陶字安皱着眉看向我:“我什么时候帮你了?”
搞了半天,他当时突然站起身只是觉得我们太吵了想走,压根儿不是来帮我的。
“我想多了?”
“你想得可太多了。”陶字安嗤笑一声,“别以为我看不出来你们在那儿演戏呢。”
他大概是脸疼,额头都渗出了汗。
可即便是这样,他训我的时候也依旧严厉。
“徐青野我警告你,别在我面前搞那些幼稚的把戏。”他没好气儿地嘟囔,“也不知道你脑子里整天想什么。”

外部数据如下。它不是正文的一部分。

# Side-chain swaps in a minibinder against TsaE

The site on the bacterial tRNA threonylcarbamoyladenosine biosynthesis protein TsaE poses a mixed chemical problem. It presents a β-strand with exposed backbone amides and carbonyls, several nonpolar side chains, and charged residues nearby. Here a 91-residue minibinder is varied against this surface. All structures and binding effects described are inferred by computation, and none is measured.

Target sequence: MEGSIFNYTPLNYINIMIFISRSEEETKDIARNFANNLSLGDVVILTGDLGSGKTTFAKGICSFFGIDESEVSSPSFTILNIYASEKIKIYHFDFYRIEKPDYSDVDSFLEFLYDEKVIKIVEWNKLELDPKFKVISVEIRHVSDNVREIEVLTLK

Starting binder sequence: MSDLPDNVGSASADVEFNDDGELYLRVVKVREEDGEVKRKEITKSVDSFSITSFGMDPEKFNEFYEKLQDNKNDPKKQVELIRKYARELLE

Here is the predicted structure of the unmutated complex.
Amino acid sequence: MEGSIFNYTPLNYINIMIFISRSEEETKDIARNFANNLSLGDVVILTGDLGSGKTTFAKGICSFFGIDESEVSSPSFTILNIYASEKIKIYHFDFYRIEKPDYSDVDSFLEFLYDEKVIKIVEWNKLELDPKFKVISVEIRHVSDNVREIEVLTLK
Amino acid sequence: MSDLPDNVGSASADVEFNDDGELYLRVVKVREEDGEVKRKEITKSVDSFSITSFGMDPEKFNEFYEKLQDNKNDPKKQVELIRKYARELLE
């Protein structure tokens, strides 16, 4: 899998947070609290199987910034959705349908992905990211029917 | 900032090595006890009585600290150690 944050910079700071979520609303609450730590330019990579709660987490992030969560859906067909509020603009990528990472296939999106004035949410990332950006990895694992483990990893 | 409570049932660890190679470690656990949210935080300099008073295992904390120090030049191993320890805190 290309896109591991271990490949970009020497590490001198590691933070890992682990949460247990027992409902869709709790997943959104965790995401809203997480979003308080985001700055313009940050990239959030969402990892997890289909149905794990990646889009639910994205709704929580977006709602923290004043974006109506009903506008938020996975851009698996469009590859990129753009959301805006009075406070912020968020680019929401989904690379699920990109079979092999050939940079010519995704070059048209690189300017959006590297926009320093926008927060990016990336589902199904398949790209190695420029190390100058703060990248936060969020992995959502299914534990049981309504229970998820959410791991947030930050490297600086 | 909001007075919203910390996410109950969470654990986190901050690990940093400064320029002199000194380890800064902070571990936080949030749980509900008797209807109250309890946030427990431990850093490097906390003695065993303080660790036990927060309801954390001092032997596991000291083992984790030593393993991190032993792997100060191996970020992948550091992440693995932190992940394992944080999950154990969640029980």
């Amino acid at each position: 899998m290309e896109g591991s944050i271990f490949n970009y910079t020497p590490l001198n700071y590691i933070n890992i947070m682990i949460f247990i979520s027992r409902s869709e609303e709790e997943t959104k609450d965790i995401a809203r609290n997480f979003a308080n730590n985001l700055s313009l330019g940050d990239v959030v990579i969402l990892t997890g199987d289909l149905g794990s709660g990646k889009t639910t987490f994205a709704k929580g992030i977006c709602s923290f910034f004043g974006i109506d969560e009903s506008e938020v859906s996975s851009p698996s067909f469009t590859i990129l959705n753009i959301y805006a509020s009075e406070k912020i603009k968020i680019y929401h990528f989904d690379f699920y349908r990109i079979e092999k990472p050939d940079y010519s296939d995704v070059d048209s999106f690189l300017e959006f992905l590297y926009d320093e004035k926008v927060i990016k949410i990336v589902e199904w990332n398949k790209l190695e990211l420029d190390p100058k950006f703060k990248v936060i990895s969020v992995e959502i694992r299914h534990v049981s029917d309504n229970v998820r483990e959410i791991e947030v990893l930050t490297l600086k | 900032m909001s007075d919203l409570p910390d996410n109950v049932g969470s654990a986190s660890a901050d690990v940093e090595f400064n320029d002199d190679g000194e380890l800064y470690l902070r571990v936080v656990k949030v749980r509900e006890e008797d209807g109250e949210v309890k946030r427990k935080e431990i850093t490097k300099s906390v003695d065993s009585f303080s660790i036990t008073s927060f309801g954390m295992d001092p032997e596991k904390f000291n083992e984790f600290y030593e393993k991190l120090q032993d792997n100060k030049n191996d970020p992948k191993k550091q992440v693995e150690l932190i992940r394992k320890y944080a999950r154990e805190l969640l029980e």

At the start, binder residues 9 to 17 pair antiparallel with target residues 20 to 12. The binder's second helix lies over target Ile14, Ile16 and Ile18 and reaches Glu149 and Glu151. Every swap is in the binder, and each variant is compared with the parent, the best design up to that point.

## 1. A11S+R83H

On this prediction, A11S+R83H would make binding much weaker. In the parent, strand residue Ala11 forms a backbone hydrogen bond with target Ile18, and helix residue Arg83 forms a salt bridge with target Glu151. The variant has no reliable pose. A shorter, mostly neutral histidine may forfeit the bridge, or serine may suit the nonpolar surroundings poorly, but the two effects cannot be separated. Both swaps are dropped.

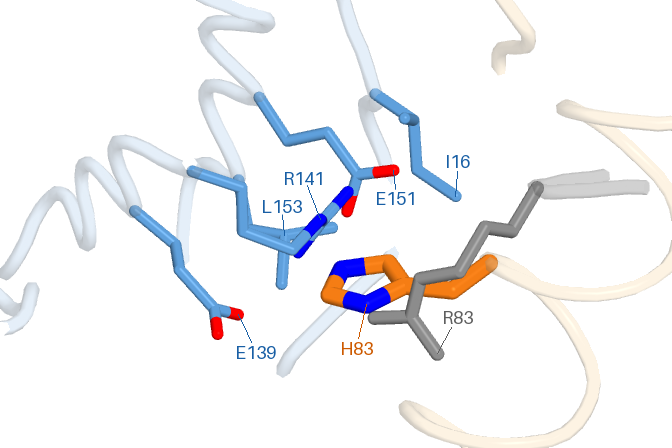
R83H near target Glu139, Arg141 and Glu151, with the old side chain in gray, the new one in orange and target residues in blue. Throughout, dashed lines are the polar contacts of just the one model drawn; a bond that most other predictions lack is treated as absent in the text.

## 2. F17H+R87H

“想你呗。”我说完,前面出租车司机透过后视镜看了我们一眼。
看就看吧,我不怕看。
但陶字安看起来挺不高兴的,被我喜欢这件事,他就觉得挺烦。
我们到了医院,直接去急诊。
医生给陶字安处理伤口的时候我跑前跑后交钱、开药。
忙活了一溜十三招,回来时竟然看到了一个极其碍眼的人——那个我不知道姓名的男老师。
“什么情况?”我皱着眉走了进来。
面对这个老师,陶字安又开始装无辜的小白兔,看得我想翻白眼。
我问陶字安:“他怎么来了?”
说话间,那个男老师也看向了我:“我是不是在哪儿见过你?上次在宿舍楼外面?”
看吧,连这家伙都能记得我,陶字安却总当我不存在。
全世界就陶字安最目中无人。
我说:“对,我跟陶老师……”
“师兄,我没事。”陶字安可能生怕我说出什么奇怪的话来,迅速打断了我,“对不起啊,这么突然把你叫来,叔叔阿姨不会生气吧?”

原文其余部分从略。